Come dicevamo, nel primo tempo il Brasile mostra il suo lato peggiore. Gioco lento e macchinoso (è bastata la grande velocità dei nordcoreani per mettere in evidenza le crepe della formazione di Dunga), poche conclusioni in porta ed un Kakà assolutamente fuori fase (peggiore in campo), Luis Fabiano poco incisivo. Gli unici brillanti sono Robinho e Bastos, troppo poco però per sorprendere l’attentissima Corea del Nord, che in due-tre occasioni ha addirittura provato a mettere paura ai brasiliani, sempre con il veloce e possente attaccante Yong Tae Se.
La ripresa parte sulla stessa lunghezza d’onda del primo tempo. Insistito possesso palla del Brasile, nordcoreani concentrati e presenti. A spezzare l’equilibrio, però,  ci pensa Maicon.Al 10′, impressionante progressione del nerazzurro e gran tiro dalla linea di fondo che coglie impreparato Ri Myong-guk. Un’invenzione.

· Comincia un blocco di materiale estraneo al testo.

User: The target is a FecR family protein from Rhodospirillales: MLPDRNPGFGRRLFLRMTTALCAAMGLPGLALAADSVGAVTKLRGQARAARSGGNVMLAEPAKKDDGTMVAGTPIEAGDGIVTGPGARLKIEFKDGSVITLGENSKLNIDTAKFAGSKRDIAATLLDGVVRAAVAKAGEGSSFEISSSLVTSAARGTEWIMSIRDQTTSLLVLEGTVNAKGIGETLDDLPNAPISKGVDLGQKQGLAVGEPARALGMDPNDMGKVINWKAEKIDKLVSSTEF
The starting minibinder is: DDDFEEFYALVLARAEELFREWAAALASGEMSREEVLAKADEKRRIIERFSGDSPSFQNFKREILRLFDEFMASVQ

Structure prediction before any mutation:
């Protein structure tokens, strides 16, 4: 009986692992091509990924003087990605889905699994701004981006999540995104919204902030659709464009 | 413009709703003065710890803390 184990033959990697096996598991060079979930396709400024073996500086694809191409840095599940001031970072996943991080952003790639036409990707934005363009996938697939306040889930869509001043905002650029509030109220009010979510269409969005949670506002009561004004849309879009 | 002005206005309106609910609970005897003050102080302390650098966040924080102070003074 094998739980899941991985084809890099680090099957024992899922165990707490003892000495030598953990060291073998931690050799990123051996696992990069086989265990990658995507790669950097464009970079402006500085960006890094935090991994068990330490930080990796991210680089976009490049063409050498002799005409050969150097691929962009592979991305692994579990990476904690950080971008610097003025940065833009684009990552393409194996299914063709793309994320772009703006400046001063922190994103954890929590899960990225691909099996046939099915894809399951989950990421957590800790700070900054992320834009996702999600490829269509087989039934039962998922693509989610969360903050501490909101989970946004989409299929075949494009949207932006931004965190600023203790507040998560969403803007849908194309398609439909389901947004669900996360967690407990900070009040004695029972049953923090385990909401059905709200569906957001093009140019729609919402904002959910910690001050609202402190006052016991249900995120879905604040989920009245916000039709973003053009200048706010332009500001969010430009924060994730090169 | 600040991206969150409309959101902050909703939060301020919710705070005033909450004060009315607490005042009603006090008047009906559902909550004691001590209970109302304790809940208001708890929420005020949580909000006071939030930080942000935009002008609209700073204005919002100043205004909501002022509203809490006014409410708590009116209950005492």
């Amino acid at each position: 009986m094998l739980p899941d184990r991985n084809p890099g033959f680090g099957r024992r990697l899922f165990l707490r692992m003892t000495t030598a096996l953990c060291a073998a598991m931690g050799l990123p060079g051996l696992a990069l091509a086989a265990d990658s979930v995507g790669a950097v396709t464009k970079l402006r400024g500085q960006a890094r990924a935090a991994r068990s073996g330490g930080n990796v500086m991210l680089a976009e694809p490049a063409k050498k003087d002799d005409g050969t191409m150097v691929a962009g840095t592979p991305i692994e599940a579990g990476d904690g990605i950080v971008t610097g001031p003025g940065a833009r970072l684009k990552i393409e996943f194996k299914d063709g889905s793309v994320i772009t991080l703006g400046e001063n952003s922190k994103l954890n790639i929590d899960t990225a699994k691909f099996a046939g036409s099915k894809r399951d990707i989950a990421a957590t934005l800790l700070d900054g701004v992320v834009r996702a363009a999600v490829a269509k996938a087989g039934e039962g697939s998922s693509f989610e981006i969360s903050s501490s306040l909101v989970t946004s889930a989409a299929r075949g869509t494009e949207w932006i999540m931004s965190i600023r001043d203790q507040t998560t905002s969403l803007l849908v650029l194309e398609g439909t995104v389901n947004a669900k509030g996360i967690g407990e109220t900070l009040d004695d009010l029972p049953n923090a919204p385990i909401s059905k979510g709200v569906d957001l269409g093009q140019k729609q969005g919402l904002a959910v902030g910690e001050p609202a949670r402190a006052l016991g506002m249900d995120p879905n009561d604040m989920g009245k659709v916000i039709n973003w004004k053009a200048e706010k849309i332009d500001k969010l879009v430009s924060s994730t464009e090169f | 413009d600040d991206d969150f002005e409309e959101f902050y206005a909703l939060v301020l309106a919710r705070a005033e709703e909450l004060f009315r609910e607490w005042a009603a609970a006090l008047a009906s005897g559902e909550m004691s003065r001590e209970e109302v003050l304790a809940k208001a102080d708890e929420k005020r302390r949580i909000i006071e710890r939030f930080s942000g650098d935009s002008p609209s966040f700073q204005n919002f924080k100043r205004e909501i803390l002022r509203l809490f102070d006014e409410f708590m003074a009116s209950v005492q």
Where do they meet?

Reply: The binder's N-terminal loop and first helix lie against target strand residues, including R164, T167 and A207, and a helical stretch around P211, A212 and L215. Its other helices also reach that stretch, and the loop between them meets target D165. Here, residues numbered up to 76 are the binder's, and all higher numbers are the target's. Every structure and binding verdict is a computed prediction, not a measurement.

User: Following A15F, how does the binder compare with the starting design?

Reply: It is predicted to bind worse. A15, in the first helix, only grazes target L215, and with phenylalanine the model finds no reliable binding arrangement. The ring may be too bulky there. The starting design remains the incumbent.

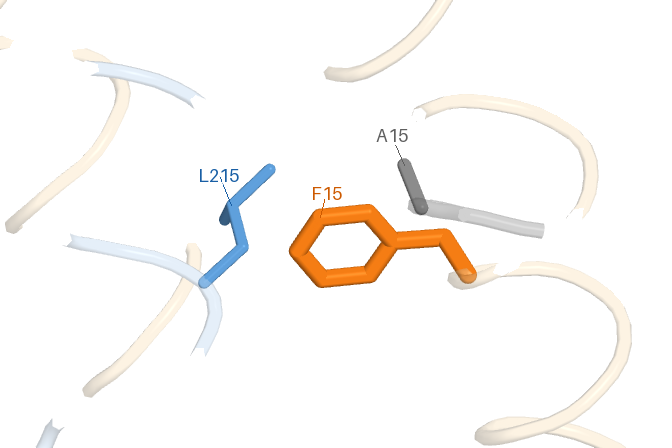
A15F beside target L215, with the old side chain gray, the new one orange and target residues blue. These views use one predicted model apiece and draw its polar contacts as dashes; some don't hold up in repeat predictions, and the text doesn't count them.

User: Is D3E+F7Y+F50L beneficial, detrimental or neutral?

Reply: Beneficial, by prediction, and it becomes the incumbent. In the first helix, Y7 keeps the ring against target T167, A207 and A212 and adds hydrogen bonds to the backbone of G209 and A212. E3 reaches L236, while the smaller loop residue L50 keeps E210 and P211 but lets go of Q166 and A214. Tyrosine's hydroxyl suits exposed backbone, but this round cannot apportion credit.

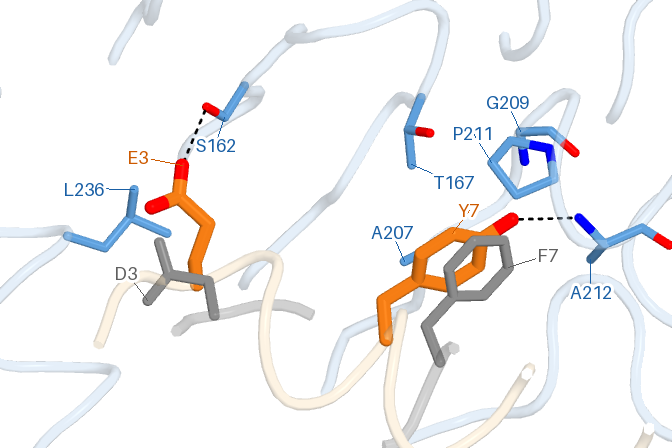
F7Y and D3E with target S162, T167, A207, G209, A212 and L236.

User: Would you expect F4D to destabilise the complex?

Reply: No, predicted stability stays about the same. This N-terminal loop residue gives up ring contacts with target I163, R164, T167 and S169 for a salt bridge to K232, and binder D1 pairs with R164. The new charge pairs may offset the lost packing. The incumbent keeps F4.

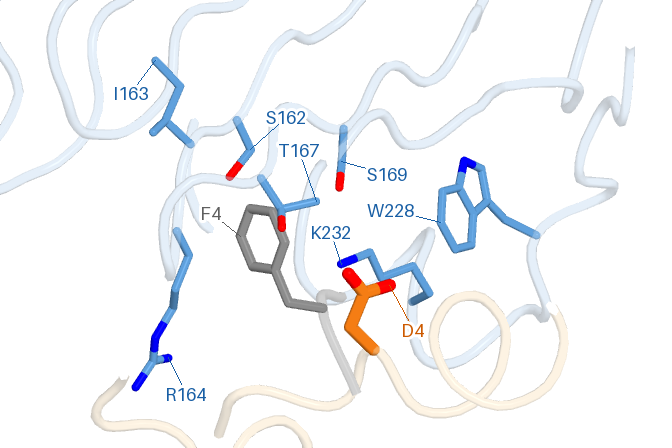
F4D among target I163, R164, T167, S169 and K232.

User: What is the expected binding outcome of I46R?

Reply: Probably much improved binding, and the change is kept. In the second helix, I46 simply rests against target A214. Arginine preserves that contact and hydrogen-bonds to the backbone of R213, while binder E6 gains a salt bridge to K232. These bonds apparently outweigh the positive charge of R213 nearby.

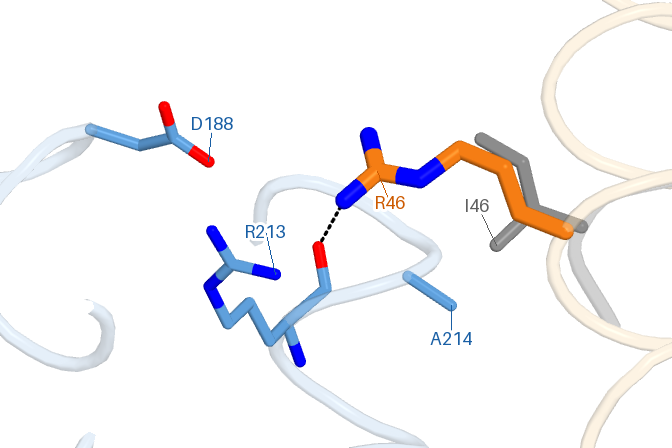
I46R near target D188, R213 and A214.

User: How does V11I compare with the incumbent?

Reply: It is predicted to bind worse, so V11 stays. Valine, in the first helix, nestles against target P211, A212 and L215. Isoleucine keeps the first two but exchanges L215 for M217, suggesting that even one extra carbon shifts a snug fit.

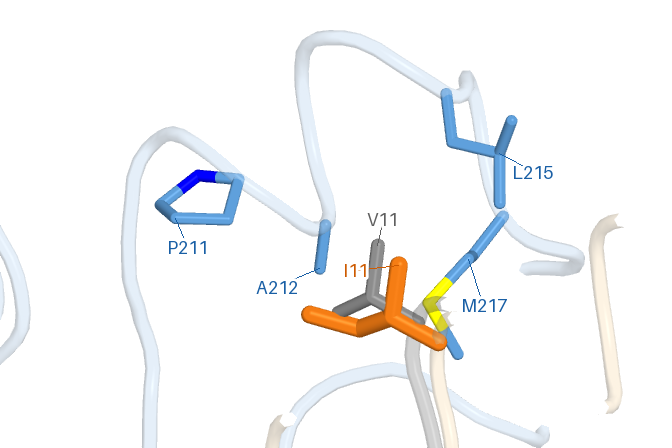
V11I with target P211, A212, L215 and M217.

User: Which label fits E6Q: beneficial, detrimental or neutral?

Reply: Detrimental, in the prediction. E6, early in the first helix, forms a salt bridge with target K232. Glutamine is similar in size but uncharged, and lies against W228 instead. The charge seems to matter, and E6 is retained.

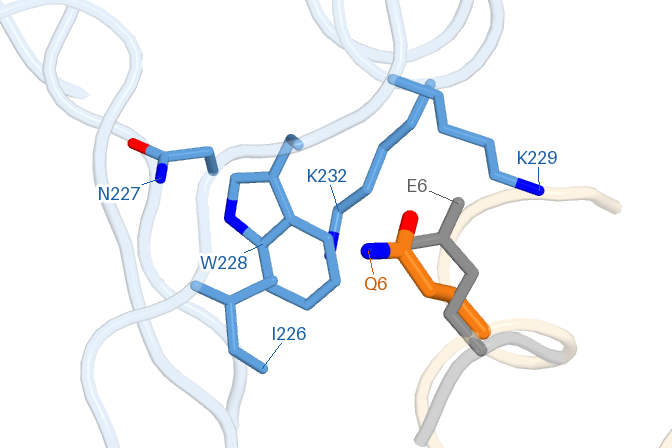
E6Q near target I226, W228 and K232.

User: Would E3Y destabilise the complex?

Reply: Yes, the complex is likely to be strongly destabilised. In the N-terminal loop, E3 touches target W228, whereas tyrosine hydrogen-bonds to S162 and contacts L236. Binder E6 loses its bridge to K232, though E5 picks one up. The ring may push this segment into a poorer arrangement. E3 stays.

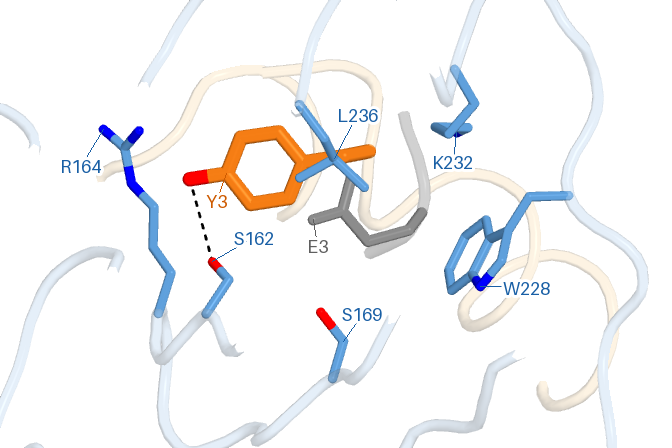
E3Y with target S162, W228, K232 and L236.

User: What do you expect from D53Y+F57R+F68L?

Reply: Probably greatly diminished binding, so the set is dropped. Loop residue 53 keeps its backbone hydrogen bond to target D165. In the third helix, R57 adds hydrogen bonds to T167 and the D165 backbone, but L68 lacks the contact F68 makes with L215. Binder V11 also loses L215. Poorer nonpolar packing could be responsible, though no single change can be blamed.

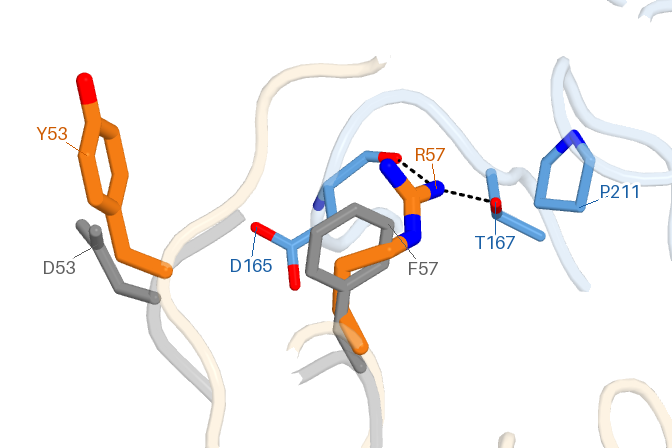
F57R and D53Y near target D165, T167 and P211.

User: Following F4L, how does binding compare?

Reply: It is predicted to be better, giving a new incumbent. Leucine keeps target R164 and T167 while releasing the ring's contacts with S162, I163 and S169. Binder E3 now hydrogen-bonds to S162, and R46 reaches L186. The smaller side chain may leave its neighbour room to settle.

Il vantaggio, oltre che a scacciare via gli incubi di una figuraccia, regala serenità ai brasiliani che iniziano a macinare gioco e a costruire diverse palle goal.
Da una di queste, al 27′, arriva il colpo del ko. Autore del raddoppio brasiliano è Elano, raggiunto da un assist divino di Robinho, tra i migliori nelel file del team carioca. La Corea, però, non molla gli ormeggi e continua a giocare, e a stupire, trovando anche il gol nel finale con Yun-Nam, un campanello d’allarme da non sottovalutare per questo Brasile che vince ma non convince. Applausi, invece, alla Corea che potrà ancora dire la sua nel Girone.

BRASILE: 1-Julio Cesar; 2-Maicon, 3-Lucio, 4-Juan, 6-Michel Bastos, 5-Felipe Melo (84′ 18-Ramires), 8-Gilberto Silva, 7-Elano (73′ 13-Dani Alves), 10-Kaka (78′ 21-Nilmar), 11-Robinho, 9-Luis Fabiano. All. Dunga.
COREA DEL NORD: 1-Ri Myong-guk; 5-Ri Kwang-chon, 2-Cha Jong-hyok, 13-Pak Chol-jin, 3-Ri Jun-il, 8-Ji Yun-nam, 11-Mun In-guk (80′ 6-Kim Kum-Il), 17-An Yong-hak, 4-Pak Nam-chol, 10-Hong Yong-jo, 9-Jong Tae-se. All. Kim-Jong Hun.
ARBITRO: Viktor Kassai (Ungheria)
MARCATORI: 10’st Maicon, 27’st Elano (B), 44’st Ji Yun-nam.